AIM OF THE EXERCISE
Copy each record exactly as it reads, leaving out any pictures it holds.

..............................

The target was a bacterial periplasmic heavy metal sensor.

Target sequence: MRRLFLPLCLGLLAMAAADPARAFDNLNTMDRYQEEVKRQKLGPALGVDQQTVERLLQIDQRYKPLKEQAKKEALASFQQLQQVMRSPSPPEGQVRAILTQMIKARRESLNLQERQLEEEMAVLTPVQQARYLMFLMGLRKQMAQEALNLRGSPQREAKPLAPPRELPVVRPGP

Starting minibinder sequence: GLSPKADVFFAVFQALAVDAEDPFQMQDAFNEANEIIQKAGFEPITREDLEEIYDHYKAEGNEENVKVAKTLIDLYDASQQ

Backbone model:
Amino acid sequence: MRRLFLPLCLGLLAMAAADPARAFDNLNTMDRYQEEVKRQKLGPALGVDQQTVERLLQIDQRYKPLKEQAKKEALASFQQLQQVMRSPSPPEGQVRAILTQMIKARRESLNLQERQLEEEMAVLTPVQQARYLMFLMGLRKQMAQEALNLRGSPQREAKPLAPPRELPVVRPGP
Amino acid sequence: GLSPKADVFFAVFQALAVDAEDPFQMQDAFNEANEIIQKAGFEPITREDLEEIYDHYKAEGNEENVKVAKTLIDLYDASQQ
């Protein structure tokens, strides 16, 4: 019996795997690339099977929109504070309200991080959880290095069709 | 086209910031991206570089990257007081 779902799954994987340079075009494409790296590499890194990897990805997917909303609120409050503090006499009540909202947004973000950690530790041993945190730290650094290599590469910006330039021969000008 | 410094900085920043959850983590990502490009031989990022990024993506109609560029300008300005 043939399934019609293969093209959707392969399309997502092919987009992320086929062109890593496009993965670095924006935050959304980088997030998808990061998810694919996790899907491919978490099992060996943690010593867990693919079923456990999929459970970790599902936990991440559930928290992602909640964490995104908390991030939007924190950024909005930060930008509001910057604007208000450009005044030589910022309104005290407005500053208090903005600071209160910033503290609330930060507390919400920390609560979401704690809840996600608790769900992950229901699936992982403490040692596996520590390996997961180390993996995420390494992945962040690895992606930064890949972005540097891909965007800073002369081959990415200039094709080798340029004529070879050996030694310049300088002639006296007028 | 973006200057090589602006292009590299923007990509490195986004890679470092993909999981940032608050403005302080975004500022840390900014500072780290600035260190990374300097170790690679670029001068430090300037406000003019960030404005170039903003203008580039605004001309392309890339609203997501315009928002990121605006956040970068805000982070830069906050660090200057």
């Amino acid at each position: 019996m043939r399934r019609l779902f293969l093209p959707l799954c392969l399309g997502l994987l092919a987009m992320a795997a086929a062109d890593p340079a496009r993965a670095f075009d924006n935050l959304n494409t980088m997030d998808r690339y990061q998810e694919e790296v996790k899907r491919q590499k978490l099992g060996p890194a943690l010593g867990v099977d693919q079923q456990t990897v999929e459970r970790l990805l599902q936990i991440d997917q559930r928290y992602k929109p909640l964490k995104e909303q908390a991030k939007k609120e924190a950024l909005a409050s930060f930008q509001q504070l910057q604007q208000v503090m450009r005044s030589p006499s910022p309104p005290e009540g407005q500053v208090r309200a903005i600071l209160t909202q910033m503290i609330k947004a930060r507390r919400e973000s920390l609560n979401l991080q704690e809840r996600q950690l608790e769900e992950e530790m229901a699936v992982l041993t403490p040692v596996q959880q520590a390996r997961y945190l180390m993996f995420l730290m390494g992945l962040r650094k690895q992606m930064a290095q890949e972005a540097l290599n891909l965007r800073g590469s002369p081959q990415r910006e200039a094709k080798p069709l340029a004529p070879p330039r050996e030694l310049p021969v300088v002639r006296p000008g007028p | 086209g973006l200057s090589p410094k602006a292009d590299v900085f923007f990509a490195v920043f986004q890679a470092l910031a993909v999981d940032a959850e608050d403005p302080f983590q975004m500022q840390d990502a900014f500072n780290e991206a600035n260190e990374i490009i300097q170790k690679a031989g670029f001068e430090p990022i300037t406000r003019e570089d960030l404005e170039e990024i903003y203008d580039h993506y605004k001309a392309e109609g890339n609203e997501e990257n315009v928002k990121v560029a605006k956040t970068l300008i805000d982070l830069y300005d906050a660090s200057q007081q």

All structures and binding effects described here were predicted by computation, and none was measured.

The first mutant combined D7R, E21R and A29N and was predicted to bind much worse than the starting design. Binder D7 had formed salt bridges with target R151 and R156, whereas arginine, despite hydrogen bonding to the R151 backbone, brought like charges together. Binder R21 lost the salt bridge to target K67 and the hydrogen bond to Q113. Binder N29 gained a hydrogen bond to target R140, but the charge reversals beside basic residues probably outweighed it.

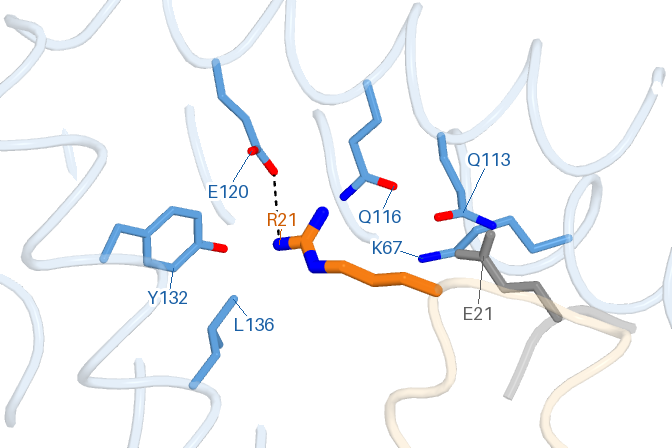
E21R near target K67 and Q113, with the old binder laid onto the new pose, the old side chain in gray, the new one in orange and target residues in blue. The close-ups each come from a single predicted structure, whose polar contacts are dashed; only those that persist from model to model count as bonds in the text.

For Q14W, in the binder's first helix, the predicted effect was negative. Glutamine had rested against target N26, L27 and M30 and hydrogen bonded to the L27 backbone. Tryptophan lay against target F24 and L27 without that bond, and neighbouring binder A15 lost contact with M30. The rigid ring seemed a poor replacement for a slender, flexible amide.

..............................

SOLUTION
The target was a bacterial periplasmic heavy metal sensor.

Target sequence: MRRLFLPLCLGLLAMAAADPARAFDNLNTMDRYQEEVKRQKLGPALGVDQQTVERLLQIDQRYKPLKEQAKKEALASFQQLQQVMRSPSPPEGQVRAILTQMIKARRESLNLQERQLEEEMAVLTPVQQARYLMFLMGLRKQMAQEALNLRGSPQREAKPLAPPRELPVVRPGP

Starting minibinder sequence: GLSPKADVFFAVFQALAVDAEDPFQMQDAFNEANEIIQKAGFEPITREDLEEIYDHYKAEGNEENVKVAKTLIDLYDASQQ

Backbone model:
Amino acid sequence: MRRLFLPLCLGLLAMAAADPARAFDNLNTMDRYQEEVKRQKLGPALGVDQQTVERLLQIDQRYKPLKEQAKKEALASFQQLQQVMRSPSPPEGQVRAILTQMIKARRESLNLQERQLEEEMAVLTPVQQARYLMFLMGLRKQMAQEALNLRGSPQREAKPLAPPRELPVVRPGP
Amino acid sequence: GLSPKADVFFAVFQALAVDAEDPFQMQDAFNEANEIIQKAGFEPITREDLEEIYDHYKAEGNEENVKVAKTLIDLYDASQQ
């Protein structure tokens, strides 16, 4: 019996795997690339099977929109504070309200991080959880290095069709 | 086209910031991206570089990257007081 779902799954994987340079075009494409790296590499890194990897990805997917909303609120409050503090006499009540909202947004973000950690530790041993945190730290650094290599590469910006330039021969000008 | 410094900085920043959850983590990502490009031989990022990024993506109609560029300008300005 043939399934019609293969093209959707392969399309997502092919987009992320086929062109890593496009993965670095924006935050959304980088997030998808990061998810694919996790899907491919978490099992060996943690010593867990693919079923456990999929459970970790599902936990991440559930928290992602909640964490995104908390991030939007924190950024909005930060930008509001910057604007208000450009005044030589910022309104005290407005500053208090903005600071209160910033503290609330930060507390919400920390609560979401704690809840996600608790769900992950229901699936992982403490040692596996520590390996997961180390993996995420390494992945962040690895992606930064890949972005540097891909965007800073002369081959990415200039094709080798340029004529070879050996030694310049300088002639006296007028 | 973006200057090589602006292009590299923007990509490195986004890679470092993909999981940032608050403005302080975004500022840390900014500072780290600035260190990374300097170790690679670029001068430090300037406000003019960030404005170039903003203008580039605004001309392309890339609203997501315009928002990121605006956040970068805000982070830069906050660090200057």
């Amino acid at each position: 019996m043939r399934r019609l779902f293969l093209p959707l799954c392969l399309g997502l994987l092919a987009m992320a795997a086929a062109d890593p340079a496009r993965a670095f075009d924006n935050l959304n494409t980088m997030d998808r690339y990061q998810e694919e790296v996790k899907r491919q590499k978490l099992g060996p890194a943690l010593g867990v099977d693919q079923q456990t990897v999929e459970r970790l990805l599902q936990i991440d997917q559930r928290y992602k929109p909640l964490k995104e909303q908390a991030k939007k609120e924190a950024l909005a409050s930060f930008q509001q504070l910057q604007q208000v503090m450009r005044s030589p006499s910022p309104p005290e009540g407005q500053v208090r309200a903005i600071l209160t909202q910033m503290i609330k947004a930060r507390r919400e973000s920390l609560n979401l991080q704690e809840r996600q950690l608790e769900e992950e530790m229901a699936v992982l041993t403490p040692v596996q959880q520590a390996r997961y945190l180390m993996f995420l730290m390494g992945l962040r650094k690895q992606m930064a290095q890949e972005a540097l290599n891909l965007r800073g590469s002369p081959q990415r910006e200039a094709k080798p069709l340029a004529p070879p330039r050996e030694l310049p021969v300088v002639r006296p000008g007028p | 086209g973006l200057s090589p410094k602006a292009d590299v900085f923007f990509a490195v920043f986004q890679a470092l910031a993909v999981d940032a959850e608050d403005p302080f983590q975004m500022q840390d990502a900014f500072n780290e991206a600035n260190e990374i490009i300097q170790k690679a031989g670029f001068e430090p990022i300037t406000r003019e570089d960030l404005e170039e990024i903003y203008d580039h993506y605004k001309a392309e109609g890339n609203e997501e990257n315009v928002k990121v560029a605006k956040t970068l300008i805000d982070l830069y300005d906050a660090s200057q007081q």

All structures and binding effects described here were predicted by computation, and none was measured.

The first mutant combined D7R, E21R and A29N and was predicted to bind much worse than the starting design. Binder D7 had formed salt bridges with target R151 and R156, whereas arginine, despite hydrogen bonding to the R151 backbone, brought like charges together. Binder R21 lost the salt bridge to target K67 and the hydrogen bond to Q113. Binder N29 gained a hydrogen bond to target R140, but the charge reversals beside basic residues probably outweighed it.

E21R near target K67 and Q113, with the old binder laid onto the new pose, the old side chain in gray, the new one in orange and target residues in blue. The close-ups each come from a single predicted structure, whose polar contacts are dashed; only those that persist from model to model count as bonds in the text.

For Q14W, in the binder's first helix, the predicted effect was negative. Glutamine had rested against target N26, L27 and M30 and hydrogen bonded to the L27 backbone. Tryptophan lay against target F24 and L27 without that bond, and neighbouring binder A15 lost contact with M30. The rigid ring seemed a poor replacement for a slender, flexible amide.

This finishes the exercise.